So being squarely informed, not shying away from unpleasant realities, and yet taking care of yourself, which is why you have to not be isolated. That's why I say you embed yourself now more in your communities. You get in touch with your loved ones with friends. You do all of that work because you will benefit from that when you feel the institutions aren't serving you. The government's a total clown show. And maybe the media isn't stepping up. You have to have your own networks of solidarity and comfort. I keep coming back to that right now because these are the lessons of dissidents, too. Your networks are everything. And there are also information networks, and political networks, that are based on real human relations.

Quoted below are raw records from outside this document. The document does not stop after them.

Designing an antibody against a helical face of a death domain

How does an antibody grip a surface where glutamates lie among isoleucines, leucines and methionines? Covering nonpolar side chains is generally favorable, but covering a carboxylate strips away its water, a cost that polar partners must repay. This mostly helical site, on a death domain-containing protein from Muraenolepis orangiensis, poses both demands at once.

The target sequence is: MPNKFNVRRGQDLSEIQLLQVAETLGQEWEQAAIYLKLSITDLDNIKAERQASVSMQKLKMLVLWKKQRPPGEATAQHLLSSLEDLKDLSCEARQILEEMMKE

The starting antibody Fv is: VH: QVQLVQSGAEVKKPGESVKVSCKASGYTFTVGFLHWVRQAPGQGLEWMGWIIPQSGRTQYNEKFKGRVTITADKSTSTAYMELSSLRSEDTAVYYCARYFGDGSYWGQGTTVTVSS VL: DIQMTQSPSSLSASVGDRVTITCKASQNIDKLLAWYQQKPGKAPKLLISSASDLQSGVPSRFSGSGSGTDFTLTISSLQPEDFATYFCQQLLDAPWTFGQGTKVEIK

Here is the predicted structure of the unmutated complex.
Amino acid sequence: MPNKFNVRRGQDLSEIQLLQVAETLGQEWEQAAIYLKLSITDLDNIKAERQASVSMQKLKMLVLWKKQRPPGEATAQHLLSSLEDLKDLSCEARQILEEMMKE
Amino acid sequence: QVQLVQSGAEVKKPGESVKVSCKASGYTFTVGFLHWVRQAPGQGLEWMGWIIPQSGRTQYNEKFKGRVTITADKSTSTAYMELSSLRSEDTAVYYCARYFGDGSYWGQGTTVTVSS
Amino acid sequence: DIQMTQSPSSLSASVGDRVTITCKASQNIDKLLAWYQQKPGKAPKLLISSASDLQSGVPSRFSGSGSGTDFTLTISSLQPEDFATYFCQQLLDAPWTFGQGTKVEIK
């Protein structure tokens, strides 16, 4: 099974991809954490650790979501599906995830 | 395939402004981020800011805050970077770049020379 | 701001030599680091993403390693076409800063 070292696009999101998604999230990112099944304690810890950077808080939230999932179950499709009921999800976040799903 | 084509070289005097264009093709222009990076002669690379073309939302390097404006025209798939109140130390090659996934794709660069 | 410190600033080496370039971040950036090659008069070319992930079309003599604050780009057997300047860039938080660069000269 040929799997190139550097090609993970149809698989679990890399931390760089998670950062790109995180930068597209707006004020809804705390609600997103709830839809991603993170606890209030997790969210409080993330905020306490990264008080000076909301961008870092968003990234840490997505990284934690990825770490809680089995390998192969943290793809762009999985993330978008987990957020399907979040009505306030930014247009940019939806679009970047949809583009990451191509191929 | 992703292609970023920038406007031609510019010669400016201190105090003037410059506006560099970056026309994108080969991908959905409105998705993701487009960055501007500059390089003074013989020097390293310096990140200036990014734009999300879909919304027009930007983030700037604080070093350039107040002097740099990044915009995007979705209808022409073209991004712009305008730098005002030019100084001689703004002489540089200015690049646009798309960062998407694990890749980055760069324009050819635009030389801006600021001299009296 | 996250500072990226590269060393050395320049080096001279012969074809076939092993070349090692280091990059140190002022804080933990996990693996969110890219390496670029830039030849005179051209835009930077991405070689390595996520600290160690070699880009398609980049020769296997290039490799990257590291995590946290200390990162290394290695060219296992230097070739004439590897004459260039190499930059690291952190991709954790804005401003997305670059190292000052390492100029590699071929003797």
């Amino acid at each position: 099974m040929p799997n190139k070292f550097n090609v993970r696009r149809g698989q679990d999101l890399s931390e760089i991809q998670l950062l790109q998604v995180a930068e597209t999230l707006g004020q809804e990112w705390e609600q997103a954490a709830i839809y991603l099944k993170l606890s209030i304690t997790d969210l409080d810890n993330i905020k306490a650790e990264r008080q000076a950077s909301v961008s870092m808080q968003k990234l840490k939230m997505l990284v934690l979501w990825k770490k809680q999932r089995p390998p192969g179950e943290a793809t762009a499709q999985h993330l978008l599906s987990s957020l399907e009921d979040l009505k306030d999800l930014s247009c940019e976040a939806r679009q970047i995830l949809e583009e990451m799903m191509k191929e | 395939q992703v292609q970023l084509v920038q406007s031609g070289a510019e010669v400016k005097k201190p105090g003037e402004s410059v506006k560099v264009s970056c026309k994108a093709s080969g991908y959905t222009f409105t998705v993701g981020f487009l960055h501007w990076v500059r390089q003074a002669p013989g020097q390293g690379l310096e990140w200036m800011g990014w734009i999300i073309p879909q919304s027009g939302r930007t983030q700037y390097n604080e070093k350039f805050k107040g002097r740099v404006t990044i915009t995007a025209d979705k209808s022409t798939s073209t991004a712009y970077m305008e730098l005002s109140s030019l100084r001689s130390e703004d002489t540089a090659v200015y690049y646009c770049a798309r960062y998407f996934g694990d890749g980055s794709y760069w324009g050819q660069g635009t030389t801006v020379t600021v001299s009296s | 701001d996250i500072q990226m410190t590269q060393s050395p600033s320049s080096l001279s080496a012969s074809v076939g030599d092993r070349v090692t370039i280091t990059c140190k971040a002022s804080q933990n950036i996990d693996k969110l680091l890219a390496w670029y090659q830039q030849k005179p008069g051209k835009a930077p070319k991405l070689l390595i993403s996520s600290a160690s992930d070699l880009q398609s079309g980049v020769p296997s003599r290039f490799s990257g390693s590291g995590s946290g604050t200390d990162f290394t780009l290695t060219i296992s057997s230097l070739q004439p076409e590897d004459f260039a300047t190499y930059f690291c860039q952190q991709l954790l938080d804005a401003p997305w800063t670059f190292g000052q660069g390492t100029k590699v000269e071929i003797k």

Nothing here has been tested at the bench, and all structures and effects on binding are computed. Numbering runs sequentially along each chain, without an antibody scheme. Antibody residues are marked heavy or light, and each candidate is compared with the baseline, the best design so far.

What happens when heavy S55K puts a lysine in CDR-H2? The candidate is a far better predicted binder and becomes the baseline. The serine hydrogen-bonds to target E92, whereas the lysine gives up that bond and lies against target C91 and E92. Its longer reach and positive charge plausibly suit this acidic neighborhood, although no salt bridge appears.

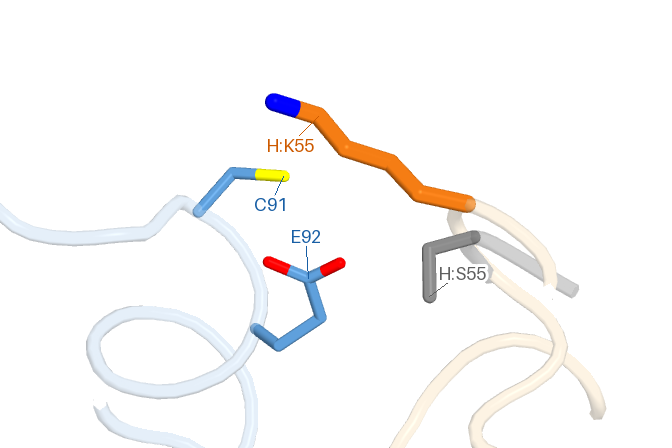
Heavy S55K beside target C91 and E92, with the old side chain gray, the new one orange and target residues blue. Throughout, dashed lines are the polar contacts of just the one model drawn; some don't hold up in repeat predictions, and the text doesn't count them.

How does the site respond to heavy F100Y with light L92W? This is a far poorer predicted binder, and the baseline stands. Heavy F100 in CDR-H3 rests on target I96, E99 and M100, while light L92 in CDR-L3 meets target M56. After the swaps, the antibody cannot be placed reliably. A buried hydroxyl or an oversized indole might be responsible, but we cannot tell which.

And that's why one of the classic scenes out of authoritarianism is some form of state authority knocking on your door. And sometimes they want to arrest you, but they always want your address book. They want your contacts. They want to break up the whole network.
They don't need that now because we're all on social media. They already know.
Yes. And in 2019, there was a guy in Russia who was being targeted because he was part of the Navalny opposition. And there were huge protests in Moscow and other cities in 2019. And so the police came to his door and he put his hard drive on a drone, and he flew it out the window, and he filmed it.
And I always talk about that and think about that because that's the 21st-century version of frantically burning your papers. But networks and contacts, this is the time to shore those up, to get back in touch with people who you maybe just fell out of touch with, who are important to you, either personally or politically. That we can do now.